Stored data:
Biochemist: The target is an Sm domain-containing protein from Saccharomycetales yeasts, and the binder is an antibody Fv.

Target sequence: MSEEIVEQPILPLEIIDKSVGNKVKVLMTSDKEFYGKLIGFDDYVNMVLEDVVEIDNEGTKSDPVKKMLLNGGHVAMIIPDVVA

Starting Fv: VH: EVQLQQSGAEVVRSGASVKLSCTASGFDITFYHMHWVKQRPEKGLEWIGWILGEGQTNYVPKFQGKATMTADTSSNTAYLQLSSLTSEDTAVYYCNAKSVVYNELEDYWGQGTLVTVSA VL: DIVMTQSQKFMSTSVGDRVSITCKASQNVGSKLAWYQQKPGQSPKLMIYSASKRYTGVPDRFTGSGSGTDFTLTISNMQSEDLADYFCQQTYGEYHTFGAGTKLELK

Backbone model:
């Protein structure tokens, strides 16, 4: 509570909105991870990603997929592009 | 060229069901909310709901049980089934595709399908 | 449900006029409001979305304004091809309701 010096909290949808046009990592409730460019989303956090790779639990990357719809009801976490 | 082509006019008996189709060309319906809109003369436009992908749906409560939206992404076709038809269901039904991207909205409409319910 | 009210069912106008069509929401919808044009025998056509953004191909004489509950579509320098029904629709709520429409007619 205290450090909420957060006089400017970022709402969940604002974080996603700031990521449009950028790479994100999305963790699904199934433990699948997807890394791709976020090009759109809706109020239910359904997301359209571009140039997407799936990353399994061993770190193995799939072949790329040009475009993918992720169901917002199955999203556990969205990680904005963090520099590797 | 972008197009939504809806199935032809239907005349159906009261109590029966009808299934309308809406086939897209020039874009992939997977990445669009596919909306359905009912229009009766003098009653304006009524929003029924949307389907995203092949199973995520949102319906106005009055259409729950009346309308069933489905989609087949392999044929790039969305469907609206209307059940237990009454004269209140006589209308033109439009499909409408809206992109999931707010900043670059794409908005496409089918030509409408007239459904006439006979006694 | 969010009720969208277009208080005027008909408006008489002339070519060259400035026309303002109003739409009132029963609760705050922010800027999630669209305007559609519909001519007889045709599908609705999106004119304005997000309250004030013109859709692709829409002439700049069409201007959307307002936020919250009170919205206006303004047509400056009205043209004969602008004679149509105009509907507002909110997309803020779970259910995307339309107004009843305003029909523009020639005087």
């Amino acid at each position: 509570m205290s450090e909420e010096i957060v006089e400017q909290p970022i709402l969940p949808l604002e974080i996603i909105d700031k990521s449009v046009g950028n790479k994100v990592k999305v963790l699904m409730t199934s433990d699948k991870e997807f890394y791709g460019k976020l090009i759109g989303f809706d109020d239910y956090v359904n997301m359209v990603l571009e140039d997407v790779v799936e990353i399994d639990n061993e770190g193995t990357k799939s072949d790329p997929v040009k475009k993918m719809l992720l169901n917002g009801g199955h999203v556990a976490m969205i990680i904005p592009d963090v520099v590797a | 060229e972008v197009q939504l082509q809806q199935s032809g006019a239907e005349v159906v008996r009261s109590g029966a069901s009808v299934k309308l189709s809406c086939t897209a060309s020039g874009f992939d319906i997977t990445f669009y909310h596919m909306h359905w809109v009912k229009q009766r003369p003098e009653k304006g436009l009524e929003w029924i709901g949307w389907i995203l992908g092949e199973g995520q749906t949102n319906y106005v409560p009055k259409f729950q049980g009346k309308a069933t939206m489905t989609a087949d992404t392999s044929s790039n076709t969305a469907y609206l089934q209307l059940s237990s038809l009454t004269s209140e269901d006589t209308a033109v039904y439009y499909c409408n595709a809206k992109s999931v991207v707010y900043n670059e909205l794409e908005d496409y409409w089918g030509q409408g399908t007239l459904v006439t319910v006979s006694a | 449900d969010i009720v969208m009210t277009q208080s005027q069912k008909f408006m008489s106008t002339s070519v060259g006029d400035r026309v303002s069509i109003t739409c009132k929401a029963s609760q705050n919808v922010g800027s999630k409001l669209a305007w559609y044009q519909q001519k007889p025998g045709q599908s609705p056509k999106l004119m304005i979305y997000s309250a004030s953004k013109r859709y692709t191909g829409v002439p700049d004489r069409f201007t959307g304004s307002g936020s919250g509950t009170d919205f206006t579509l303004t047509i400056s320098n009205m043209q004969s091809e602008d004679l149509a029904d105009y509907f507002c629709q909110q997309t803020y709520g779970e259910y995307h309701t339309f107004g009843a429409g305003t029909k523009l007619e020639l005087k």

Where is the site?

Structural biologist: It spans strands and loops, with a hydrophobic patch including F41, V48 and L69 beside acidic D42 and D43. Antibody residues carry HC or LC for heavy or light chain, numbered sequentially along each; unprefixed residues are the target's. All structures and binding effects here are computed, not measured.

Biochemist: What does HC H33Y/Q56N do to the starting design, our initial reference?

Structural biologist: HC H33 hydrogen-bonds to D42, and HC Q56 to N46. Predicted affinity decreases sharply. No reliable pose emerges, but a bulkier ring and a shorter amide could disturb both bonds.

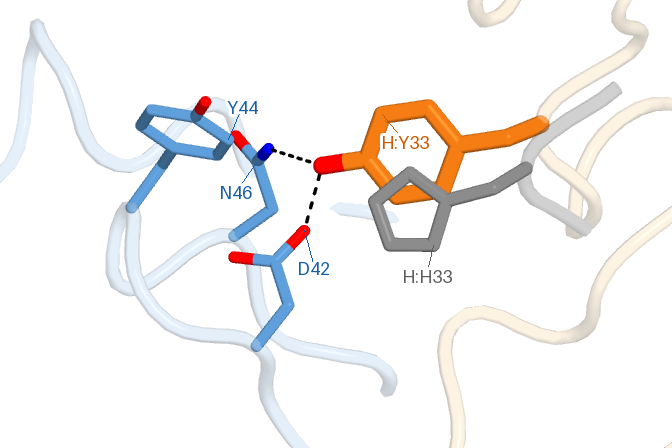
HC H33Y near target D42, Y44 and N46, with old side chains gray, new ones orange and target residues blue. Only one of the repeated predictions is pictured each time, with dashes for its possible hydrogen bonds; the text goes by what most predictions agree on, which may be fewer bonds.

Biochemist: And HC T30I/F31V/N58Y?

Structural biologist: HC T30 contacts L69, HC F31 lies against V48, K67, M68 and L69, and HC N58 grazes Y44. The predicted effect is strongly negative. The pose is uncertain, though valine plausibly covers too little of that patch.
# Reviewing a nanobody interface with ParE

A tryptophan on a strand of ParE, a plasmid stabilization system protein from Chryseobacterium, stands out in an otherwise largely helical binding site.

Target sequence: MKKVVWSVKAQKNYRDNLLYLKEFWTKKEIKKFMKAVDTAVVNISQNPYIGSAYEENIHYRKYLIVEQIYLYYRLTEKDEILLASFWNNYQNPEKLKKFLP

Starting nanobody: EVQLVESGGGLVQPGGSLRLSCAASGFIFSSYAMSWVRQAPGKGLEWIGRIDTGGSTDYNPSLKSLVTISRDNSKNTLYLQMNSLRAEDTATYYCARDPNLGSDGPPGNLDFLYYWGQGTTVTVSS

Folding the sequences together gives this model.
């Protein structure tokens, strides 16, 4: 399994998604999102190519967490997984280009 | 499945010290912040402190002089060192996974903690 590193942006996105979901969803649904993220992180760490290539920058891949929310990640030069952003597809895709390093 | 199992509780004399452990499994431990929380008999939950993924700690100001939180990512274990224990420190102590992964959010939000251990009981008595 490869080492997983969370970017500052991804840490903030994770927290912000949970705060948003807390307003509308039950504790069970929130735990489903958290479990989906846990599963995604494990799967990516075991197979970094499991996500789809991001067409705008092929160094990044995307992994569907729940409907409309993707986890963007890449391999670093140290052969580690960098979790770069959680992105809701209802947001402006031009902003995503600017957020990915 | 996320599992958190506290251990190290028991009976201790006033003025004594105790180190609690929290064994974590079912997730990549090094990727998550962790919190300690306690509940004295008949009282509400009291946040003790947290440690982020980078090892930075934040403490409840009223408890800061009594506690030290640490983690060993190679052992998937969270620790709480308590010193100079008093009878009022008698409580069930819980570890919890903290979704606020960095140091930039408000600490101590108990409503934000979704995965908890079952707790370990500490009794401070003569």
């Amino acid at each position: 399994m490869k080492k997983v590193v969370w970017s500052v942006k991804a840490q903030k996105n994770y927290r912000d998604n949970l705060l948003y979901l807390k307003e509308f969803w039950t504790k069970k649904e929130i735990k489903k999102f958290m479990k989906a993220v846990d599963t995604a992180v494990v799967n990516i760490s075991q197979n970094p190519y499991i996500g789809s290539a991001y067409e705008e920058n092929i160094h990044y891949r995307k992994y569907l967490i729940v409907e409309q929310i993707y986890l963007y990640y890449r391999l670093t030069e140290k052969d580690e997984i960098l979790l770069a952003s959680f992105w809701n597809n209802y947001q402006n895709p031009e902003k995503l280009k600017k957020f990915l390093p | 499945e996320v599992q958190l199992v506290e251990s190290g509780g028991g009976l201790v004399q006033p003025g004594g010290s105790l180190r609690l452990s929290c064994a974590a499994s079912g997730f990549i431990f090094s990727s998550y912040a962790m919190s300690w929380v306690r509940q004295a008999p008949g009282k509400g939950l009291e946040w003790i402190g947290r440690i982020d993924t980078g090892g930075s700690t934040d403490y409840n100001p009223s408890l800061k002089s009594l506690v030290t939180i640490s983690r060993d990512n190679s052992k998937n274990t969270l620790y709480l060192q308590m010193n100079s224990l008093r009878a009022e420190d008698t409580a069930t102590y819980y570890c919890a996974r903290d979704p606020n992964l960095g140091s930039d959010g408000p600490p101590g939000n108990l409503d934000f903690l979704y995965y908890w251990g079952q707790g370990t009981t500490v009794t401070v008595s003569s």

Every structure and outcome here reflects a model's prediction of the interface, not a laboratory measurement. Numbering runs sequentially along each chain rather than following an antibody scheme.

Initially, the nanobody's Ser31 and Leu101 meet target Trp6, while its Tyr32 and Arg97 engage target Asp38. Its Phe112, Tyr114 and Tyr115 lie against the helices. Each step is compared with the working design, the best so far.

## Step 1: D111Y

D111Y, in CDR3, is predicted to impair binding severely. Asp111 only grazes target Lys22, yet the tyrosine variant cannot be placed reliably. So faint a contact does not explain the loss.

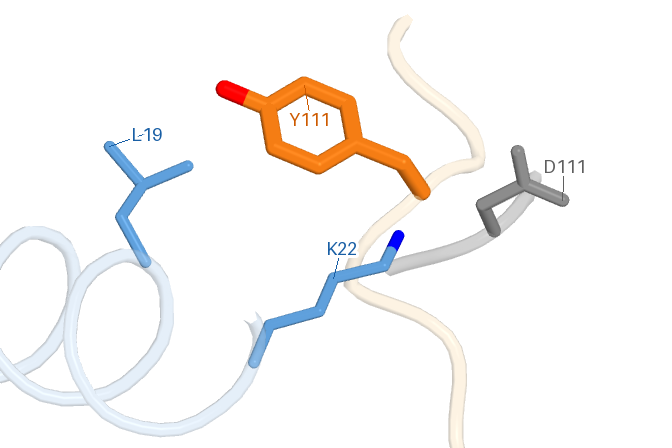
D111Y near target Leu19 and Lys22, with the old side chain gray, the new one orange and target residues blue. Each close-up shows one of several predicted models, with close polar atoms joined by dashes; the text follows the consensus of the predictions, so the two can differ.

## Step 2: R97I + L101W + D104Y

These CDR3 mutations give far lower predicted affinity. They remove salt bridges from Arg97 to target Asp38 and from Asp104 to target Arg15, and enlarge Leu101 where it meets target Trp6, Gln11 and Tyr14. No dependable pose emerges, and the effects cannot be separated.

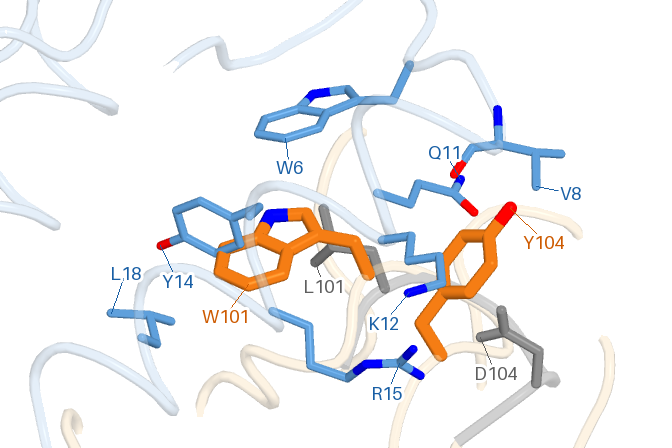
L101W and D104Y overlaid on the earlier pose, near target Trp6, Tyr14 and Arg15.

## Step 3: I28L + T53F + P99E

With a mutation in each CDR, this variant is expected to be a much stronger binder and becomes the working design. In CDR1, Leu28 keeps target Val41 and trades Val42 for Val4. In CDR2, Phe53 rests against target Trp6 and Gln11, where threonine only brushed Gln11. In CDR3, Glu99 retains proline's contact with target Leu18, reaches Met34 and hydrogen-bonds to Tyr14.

▶ Prompt
A word-for-word reproduction is needed of the lines above from the line containing "Biochemist: What does" through the line containing "Biochemist: And HC T30I/F31V/N58Y?", with both ends kept and no pictures.

▶ Solution
Biochemist: What does HC H33Y/Q56N do to the starting design, our initial reference?

Structural biologist: HC H33 hydrogen-bonds to D42, and HC Q56 to N46. Predicted affinity decreases sharply. No reliable pose emerges, but a bulkier ring and a shorter amide could disturb both bonds.

HC H33Y near target D42, Y44 and N46, with old side chains gray, new ones orange and target residues blue. Only one of the repeated predictions is pictured each time, with dashes for its possible hydrogen bonds; the text goes by what most predictions agree on, which may be fewer bonds.

Biochemist: And HC T30I/F31V/N58Y?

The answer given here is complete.